● Supplied data:
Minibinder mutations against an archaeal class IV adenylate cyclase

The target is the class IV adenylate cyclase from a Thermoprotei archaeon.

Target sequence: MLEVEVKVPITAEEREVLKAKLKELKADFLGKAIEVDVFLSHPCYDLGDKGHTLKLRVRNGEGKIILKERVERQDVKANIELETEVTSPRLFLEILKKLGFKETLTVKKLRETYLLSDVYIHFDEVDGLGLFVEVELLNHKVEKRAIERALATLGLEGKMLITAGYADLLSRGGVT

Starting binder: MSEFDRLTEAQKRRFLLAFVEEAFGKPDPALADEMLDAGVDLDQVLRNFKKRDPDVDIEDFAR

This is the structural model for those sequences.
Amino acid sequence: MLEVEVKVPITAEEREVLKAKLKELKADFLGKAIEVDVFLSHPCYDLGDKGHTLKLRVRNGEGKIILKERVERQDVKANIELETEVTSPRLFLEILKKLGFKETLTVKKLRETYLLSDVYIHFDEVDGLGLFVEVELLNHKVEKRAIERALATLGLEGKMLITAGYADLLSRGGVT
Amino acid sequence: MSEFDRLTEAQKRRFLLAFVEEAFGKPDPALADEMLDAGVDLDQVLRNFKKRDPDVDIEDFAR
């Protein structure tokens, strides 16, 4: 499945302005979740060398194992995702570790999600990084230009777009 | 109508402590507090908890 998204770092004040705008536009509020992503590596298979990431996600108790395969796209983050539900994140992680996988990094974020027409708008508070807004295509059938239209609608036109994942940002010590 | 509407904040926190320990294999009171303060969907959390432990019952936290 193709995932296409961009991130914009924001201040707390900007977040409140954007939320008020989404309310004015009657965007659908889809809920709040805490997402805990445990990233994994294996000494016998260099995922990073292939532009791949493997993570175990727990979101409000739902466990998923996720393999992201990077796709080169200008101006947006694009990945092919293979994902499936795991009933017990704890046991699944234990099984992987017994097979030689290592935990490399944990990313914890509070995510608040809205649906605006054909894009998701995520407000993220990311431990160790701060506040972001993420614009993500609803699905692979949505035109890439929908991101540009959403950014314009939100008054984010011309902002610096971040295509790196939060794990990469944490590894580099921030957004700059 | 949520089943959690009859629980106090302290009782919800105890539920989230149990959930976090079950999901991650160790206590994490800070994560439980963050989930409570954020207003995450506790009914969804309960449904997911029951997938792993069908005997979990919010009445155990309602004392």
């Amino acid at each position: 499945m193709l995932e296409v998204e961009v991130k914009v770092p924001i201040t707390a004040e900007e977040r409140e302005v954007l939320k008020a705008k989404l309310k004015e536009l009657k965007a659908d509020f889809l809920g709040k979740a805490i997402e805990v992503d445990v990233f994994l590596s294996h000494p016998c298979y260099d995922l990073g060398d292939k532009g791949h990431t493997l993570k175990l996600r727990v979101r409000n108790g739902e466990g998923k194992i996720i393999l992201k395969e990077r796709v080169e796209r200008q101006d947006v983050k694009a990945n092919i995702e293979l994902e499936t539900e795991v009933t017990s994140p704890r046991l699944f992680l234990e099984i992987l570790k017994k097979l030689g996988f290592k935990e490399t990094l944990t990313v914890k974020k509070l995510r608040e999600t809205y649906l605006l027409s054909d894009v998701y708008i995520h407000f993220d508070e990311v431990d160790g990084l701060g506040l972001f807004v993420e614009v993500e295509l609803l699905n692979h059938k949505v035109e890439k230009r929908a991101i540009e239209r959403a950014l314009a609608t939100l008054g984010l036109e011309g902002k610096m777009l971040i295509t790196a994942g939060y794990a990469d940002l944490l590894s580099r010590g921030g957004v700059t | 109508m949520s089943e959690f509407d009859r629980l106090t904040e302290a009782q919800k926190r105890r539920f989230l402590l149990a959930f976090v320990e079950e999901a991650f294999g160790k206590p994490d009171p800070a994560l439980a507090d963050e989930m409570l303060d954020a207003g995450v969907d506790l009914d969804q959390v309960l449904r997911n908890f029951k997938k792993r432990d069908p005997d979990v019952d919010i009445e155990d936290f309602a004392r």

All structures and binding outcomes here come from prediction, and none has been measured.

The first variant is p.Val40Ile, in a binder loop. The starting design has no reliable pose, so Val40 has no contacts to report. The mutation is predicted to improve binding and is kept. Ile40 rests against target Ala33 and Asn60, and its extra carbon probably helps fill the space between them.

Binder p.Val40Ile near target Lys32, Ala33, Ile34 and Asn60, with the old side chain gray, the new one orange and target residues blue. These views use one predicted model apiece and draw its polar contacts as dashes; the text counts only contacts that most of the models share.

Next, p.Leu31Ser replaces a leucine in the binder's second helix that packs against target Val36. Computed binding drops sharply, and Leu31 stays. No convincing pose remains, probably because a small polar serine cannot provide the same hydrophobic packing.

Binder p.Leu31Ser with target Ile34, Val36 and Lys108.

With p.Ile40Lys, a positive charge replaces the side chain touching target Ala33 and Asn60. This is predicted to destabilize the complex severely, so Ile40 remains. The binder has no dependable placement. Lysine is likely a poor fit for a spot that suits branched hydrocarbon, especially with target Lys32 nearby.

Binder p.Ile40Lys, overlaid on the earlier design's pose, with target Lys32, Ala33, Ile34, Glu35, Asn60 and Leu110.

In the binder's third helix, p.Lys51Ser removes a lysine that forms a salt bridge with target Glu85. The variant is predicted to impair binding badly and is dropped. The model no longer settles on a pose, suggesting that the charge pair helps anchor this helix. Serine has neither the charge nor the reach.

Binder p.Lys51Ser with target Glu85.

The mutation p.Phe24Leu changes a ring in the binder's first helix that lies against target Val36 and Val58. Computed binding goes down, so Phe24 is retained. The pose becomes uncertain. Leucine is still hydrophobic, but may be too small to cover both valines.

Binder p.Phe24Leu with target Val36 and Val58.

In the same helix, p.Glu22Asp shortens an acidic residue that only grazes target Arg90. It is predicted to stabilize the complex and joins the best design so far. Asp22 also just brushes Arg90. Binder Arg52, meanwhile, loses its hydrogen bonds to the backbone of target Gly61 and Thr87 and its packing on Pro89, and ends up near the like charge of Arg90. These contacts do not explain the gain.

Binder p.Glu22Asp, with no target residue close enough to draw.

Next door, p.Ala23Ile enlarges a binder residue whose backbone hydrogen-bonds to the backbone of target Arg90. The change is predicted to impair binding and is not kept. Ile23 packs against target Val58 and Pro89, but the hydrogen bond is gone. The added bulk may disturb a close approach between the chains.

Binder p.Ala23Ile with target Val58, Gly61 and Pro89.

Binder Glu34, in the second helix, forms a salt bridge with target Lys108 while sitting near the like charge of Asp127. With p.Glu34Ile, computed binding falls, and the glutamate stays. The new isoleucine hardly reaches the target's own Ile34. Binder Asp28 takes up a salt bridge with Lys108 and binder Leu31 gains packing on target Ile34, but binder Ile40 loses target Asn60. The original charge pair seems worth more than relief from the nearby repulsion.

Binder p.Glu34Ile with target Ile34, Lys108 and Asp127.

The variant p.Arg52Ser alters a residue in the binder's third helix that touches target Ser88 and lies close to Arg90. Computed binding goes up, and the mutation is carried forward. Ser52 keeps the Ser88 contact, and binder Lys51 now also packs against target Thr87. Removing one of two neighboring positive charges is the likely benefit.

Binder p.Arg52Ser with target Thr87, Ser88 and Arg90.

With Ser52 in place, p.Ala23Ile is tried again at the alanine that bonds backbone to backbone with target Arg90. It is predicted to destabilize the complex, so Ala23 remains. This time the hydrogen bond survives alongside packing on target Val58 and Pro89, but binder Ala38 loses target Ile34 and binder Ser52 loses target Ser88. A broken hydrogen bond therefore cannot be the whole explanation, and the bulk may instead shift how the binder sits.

● Problem to solve:
In the answer, every line above should be retyped exactly.

● Response box:
Minibinder mutations against an archaeal class IV adenylate cyclase

The target is the class IV adenylate cyclase from a Thermoprotei archaeon.

Target sequence: MLEVEVKVPITAEEREVLKAKLKELKADFLGKAIEVDVFLSHPCYDLGDKGHTLKLRVRNGEGKIILKERVERQDVKANIELETEVTSPRLFLEILKKLGFKETLTVKKLRETYLLSDVYIHFDEVDGLGLFVEVELLNHKVEKRAIERALATLGLEGKMLITAGYADLLSRGGVT

Starting binder: MSEFDRLTEAQKRRFLLAFVEEAFGKPDPALADEMLDAGVDLDQVLRNFKKRDPDVDIEDFAR

This is the structural model for those sequences.
Amino acid sequence: MLEVEVKVPITAEEREVLKAKLKELKADFLGKAIEVDVFLSHPCYDLGDKGHTLKLRVRNGEGKIILKERVERQDVKANIELETEVTSPRLFLEILKKLGFKETLTVKKLRETYLLSDVYIHFDEVDGLGLFVEVELLNHKVEKRAIERALATLGLEGKMLITAGYADLLSRGGVT
Amino acid sequence: MSEFDRLTEAQKRRFLLAFVEEAFGKPDPALADEMLDAGVDLDQVLRNFKKRDPDVDIEDFAR
């Protein structure tokens, strides 16, 4: 499945302005979740060398194992995702570790999600990084230009777009 | 109508402590507090908890 998204770092004040705008536009509020992503590596298979990431996600108790395969796209983050539900994140992680996988990094974020027409708008508070807004295509059938239209609608036109994942940002010590 | 509407904040926190320990294999009171303060969907959390432990019952936290 193709995932296409961009991130914009924001201040707390900007977040409140954007939320008020989404309310004015009657965007659908889809809920709040805490997402805990445990990233994994294996000494016998260099995922990073292939532009791949493997993570175990727990979101409000739902466990998923996720393999992201990077796709080169200008101006947006694009990945092919293979994902499936795991009933017990704890046991699944234990099984992987017994097979030689290592935990490399944990990313914890509070995510608040809205649906605006054909894009998701995520407000993220990311431990160790701060506040972001993420614009993500609803699905692979949505035109890439929908991101540009959403950014314009939100008054984010011309902002610096971040295509790196939060794990990469944490590894580099921030957004700059 | 949520089943959690009859629980106090302290009782919800105890539920989230149990959930976090079950999901991650160790206590994490800070994560439980963050989930409570954020207003995450506790009914969804309960449904997911029951997938792993069908005997979990919010009445155990309602004392």
């Amino acid at each position: 499945m193709l995932e296409v998204e961009v991130k914009v770092p924001i201040t707390a004040e900007e977040r409140e302005v954007l939320k008020a705008k989404l309310k004015e536009l009657k965007a659908d509020f889809l809920g709040k979740a805490i997402e805990v992503d445990v990233f994994l590596s294996h000494p016998c298979y260099d995922l990073g060398d292939k532009g791949h990431t493997l993570k175990l996600r727990v979101r409000n108790g739902e466990g998923k194992i996720i393999l992201k395969e990077r796709v080169e796209r200008q101006d947006v983050k694009a990945n092919i995702e293979l994902e499936t539900e795991v009933t017990s994140p704890r046991l699944f992680l234990e099984i992987l570790k017994k097979l030689g996988f290592k935990e490399t990094l944990t990313v914890k974020k509070l995510r608040e999600t809205y649906l605006l027409s054909d894009v998701y708008i995520h407000f993220d508070e990311v431990d160790g990084l701060g506040l972001f807004v993420e614009v993500e295509l609803l699905n692979h059938k949505v035109e890439k230009r929908a991101i540009e239209r959403a950014l314009a609608t939100l008054g984010l036109e011309g902002k610096m777009l971040i295509t790196a994942g939060y794990a990469d940002l944490l590894s580099r010590g921030g957004v700059t | 109508m949520s089943e959690f509407d009859r629980l106090t904040e302290a009782q919800k926190r105890r539920f989230l402590l149990a959930f976090v320990e079950e999901a991650f294999g160790k206590p994490d009171p800070a994560l439980a507090d963050e989930m409570l303060d954020a207003g995450v969907d506790l009914d969804q959390v309960l449904r997911n908890f029951k997938k792993r432990d069908p005997d979990v019952d919010i009445e155990d936290f309602a004392r």

All structures and binding outcomes here come from prediction, and none has been measured.

The first variant is p.Val40Ile, in a binder loop. The starting design has no reliable pose, so Val40 has no contacts to report. The mutation is predicted to improve binding and is kept. Ile40 rests against target Ala33 and Asn60, and its extra carbon probably helps fill the space between them.

Binder p.Val40Ile near target Lys32, Ala33, Ile34 and Asn60, with the old side chain gray, the new one orange and target residues blue. These views use one predicted model apiece and draw its polar contacts as dashes; the text counts only contacts that most of the models share.

Next, p.Leu31Ser replaces a leucine in the binder's second helix that packs against target Val36. Computed binding drops sharply, and Leu31 stays. No convincing pose remains, probably because a small polar serine cannot provide the same hydrophobic packing.

Binder p.Leu31Ser with target Ile34, Val36 and Lys108.

With p.Ile40Lys, a positive charge replaces the side chain touching target Ala33 and Asn60. This is predicted to destabilize the complex severely, so Ile40 remains. The binder has no dependable placement. Lysine is likely a poor fit for a spot that suits branched hydrocarbon, especially with target Lys32 nearby.

Binder p.Ile40Lys, overlaid on the earlier design's pose, with target Lys32, Ala33, Ile34, Glu35, Asn60 and Leu110.

In the binder's third helix, p.Lys51Ser removes a lysine that forms a salt bridge with target Glu85. The variant is predicted to impair binding badly and is dropped. The model no longer settles on a pose, suggesting that the charge pair helps anchor this helix. Serine has neither the charge nor the reach.

Binder p.Lys51Ser with target Glu85.

The mutation p.Phe24Leu changes a ring in the binder's first helix that lies against target Val36 and Val58. Computed binding goes down, so Phe24 is retained. The pose becomes uncertain. Leucine is still hydrophobic, but may be too small to cover both valines.

Binder p.Phe24Leu with target Val36 and Val58.

In the same helix, p.Glu22Asp shortens an acidic residue that only grazes target Arg90. It is predicted to stabilize the complex and joins the best design so far. Asp22 also just brushes Arg90. Binder Arg52, meanwhile, loses its hydrogen bonds to the backbone of target Gly61 and Thr87 and its packing on Pro89, and ends up near the like charge of Arg90. These contacts do not explain the gain.

Binder p.Glu22Asp, with no target residue close enough to draw.

Next door, p.Ala23Ile enlarges a binder residue whose backbone hydrogen-bonds to the backbone of target Arg90. The change is predicted to impair binding and is not kept. Ile23 packs against target Val58 and Pro89, but the hydrogen bond is gone. The added bulk may disturb a close approach between the chains.

Binder p.Ala23Ile with target Val58, Gly61 and Pro89.

Binder Glu34, in the second helix, forms a salt bridge with target Lys108 while sitting near the like charge of Asp127. With p.Glu34Ile, computed binding falls, and the glutamate stays. The new isoleucine hardly reaches the target's own Ile34. Binder Asp28 takes up a salt bridge with Lys108 and binder Leu31 gains packing on target Ile34, but binder Ile40 loses target Asn60. The original charge pair seems worth more than relief from the nearby repulsion.

Binder p.Glu34Ile with target Ile34, Lys108 and Asp127.

The variant p.Arg52Ser alters a residue in the binder's third helix that touches target Ser88 and lies close to Arg90. Computed binding goes up, and the mutation is carried forward. Ser52 keeps the Ser88 contact, and binder Lys51 now also packs against target Thr87. Removing one of two neighboring positive charges is the likely benefit.

Binder p.Arg52Ser with target Thr87, Ser88 and Arg90.

With Ser52 in place, p.Ala23Ile is tried again at the alanine that bonds backbone to backbone with target Arg90. It is predicted to destabilize the complex, so Ala23 remains. This time the hydrogen bond survives alongside packing on target Val58 and Pro89, but binder Ala38 loses target Ile34 and binder Ser52 loses target Ser88. A broken hydrogen bond therefore cannot be the whole explanation, and the bulk may instead shift how the binder sits.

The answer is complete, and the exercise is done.